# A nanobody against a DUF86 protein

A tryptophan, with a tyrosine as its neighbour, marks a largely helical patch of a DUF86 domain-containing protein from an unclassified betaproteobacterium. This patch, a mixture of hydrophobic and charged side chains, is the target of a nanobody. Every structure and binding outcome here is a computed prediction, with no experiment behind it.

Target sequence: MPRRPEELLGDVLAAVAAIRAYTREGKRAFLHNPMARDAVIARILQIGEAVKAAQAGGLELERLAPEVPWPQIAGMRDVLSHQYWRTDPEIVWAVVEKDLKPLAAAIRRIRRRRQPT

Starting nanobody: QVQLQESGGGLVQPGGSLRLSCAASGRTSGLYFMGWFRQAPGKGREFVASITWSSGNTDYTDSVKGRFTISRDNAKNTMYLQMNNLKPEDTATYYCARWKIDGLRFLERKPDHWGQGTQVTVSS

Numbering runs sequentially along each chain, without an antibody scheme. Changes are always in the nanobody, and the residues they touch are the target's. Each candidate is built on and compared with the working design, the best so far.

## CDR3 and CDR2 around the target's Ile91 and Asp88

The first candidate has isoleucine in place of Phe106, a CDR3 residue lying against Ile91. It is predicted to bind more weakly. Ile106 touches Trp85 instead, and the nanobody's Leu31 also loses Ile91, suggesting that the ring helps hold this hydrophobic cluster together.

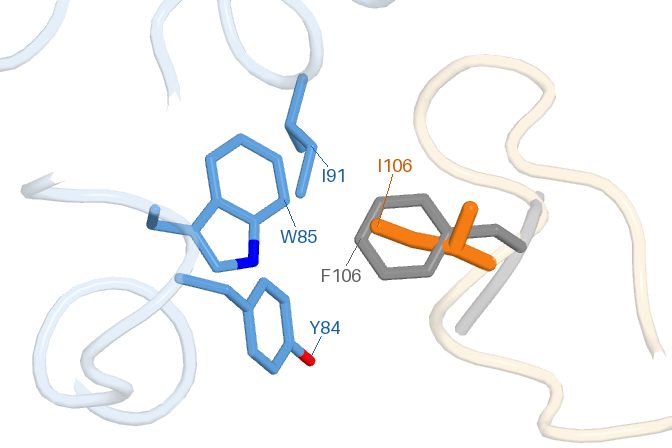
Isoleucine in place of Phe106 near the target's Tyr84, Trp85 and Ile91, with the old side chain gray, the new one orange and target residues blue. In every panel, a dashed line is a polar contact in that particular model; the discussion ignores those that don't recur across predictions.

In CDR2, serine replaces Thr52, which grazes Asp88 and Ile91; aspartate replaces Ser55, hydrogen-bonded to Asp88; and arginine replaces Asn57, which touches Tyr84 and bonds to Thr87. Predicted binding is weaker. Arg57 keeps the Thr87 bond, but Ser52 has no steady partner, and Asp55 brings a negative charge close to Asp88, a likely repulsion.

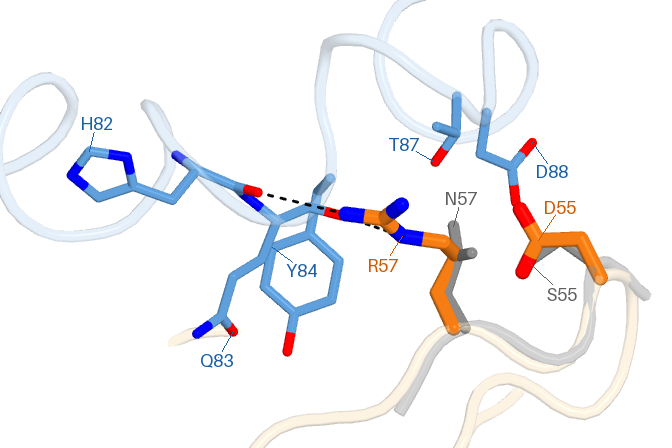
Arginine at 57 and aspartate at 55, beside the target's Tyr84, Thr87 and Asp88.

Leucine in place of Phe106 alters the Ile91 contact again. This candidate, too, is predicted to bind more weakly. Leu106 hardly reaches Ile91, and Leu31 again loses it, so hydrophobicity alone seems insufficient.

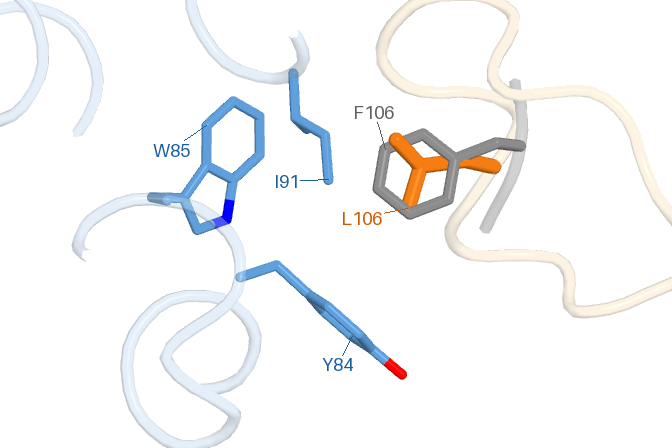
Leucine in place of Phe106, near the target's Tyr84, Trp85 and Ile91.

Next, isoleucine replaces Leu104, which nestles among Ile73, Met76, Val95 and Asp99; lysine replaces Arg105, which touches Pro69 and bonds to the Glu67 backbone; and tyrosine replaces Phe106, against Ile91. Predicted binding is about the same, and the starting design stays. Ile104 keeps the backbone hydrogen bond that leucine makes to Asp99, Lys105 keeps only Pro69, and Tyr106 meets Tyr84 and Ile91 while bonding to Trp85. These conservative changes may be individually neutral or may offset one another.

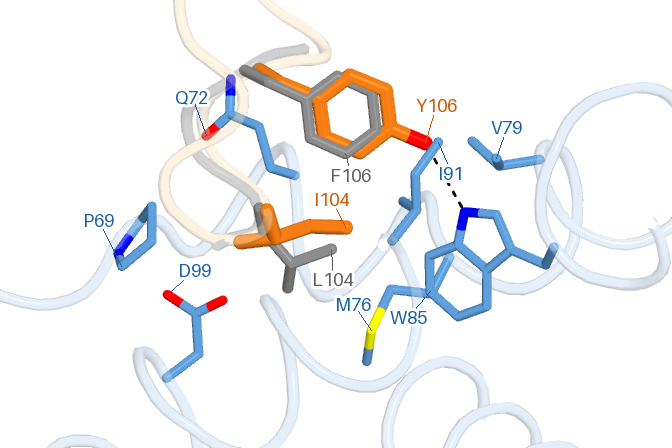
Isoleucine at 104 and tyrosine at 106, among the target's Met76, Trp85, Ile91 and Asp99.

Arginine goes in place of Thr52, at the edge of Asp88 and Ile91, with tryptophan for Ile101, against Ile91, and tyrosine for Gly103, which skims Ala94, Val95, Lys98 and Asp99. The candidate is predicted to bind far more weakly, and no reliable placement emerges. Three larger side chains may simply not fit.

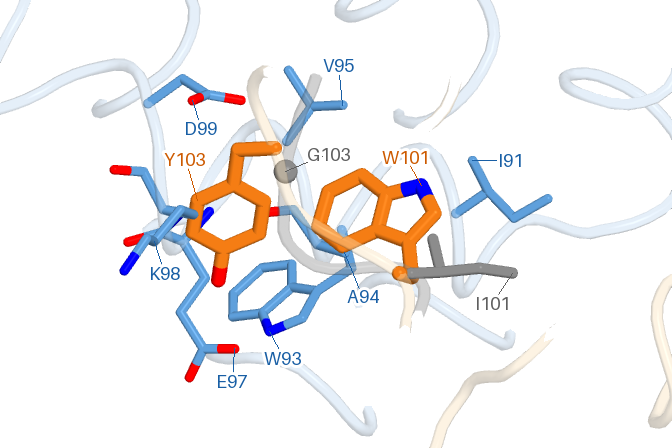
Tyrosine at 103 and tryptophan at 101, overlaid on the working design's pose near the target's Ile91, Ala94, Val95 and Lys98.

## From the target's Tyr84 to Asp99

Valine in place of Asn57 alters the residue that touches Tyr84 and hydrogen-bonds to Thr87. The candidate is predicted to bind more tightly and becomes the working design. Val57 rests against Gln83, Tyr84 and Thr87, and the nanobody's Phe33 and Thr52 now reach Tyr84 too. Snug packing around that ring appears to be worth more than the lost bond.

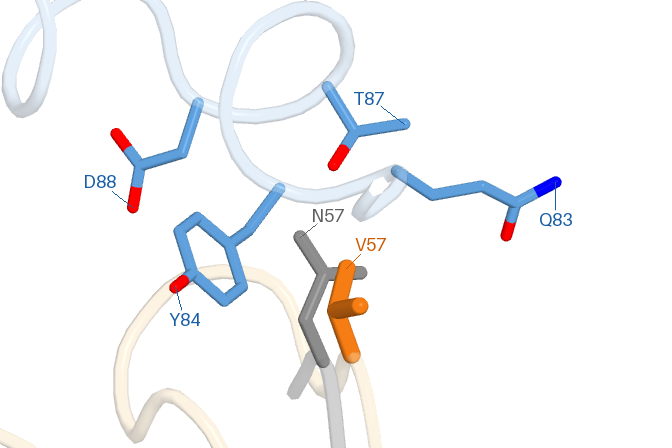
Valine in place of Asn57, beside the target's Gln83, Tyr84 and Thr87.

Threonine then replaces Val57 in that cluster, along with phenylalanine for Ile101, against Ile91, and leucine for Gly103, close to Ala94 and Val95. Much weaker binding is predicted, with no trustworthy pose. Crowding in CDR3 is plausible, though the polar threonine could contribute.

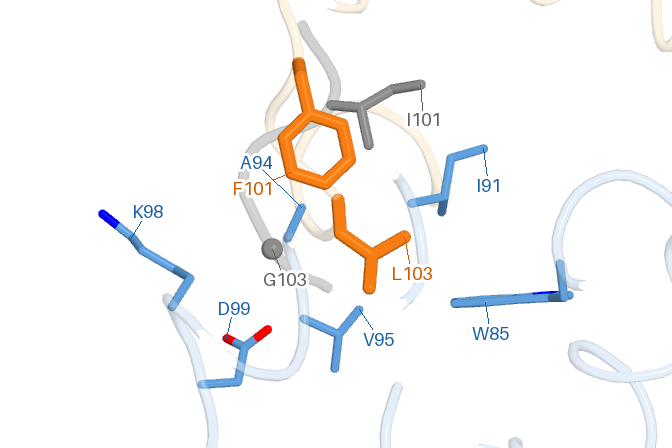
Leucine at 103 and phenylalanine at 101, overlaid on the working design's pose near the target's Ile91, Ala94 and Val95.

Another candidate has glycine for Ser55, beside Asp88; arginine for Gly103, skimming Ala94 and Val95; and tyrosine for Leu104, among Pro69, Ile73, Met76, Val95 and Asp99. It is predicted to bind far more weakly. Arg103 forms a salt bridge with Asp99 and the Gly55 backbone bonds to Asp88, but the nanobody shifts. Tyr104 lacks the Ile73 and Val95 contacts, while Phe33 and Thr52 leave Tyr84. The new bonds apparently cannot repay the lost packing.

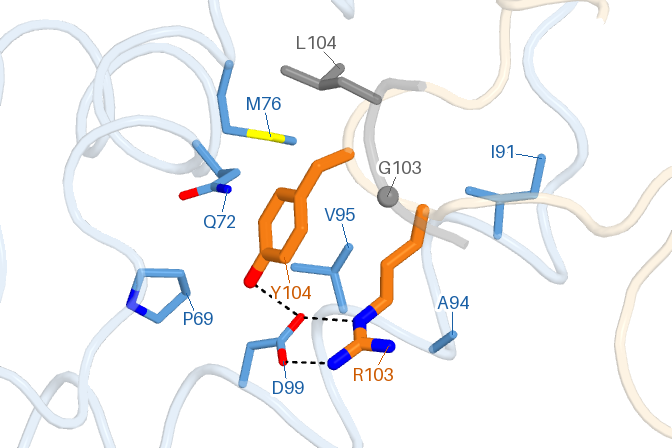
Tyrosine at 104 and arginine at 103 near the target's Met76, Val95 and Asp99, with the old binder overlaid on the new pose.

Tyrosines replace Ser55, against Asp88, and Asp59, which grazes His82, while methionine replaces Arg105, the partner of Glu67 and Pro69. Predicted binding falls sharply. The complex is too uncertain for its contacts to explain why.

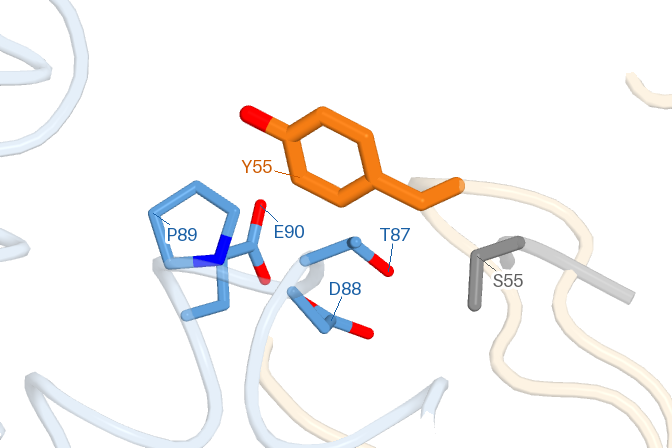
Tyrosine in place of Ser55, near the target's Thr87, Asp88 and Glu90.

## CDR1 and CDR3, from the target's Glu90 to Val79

******************************

- [Description of the task] No pictures should appear in the copy; write out exactly the lines from the one containing "Another candidate has" through the end of the material.

- [Task response]
Another candidate has glycine for Ser55, beside Asp88; arginine for Gly103, skimming Ala94 and Val95; and tyrosine for Leu104, among Pro69, Ile73, Met76, Val95 and Asp99. It is predicted to bind far more weakly. Arg103 forms a salt bridge with Asp99 and the Gly55 backbone bonds to Asp88, but the nanobody shifts. Tyr104 lacks the Ile73 and Val95 contacts, while Phe33 and Thr52 leave Tyr84. The new bonds apparently cannot repay the lost packing.

Tyrosine at 104 and arginine at 103 near the target's Met76, Val95 and Asp99, with the old binder overlaid on the new pose.

Tyrosines replace Ser55, against Asp88, and Asp59, which grazes His82, while methionine replaces Arg105, the partner of Glu67 and Pro69. Predicted binding falls sharply. The complex is too uncertain for its contacts to explain why.

Tyrosine in place of Ser55, near the target's Thr87, Asp88 and Glu90.

## CDR1 and CDR3, from the target's Glu90 to Val79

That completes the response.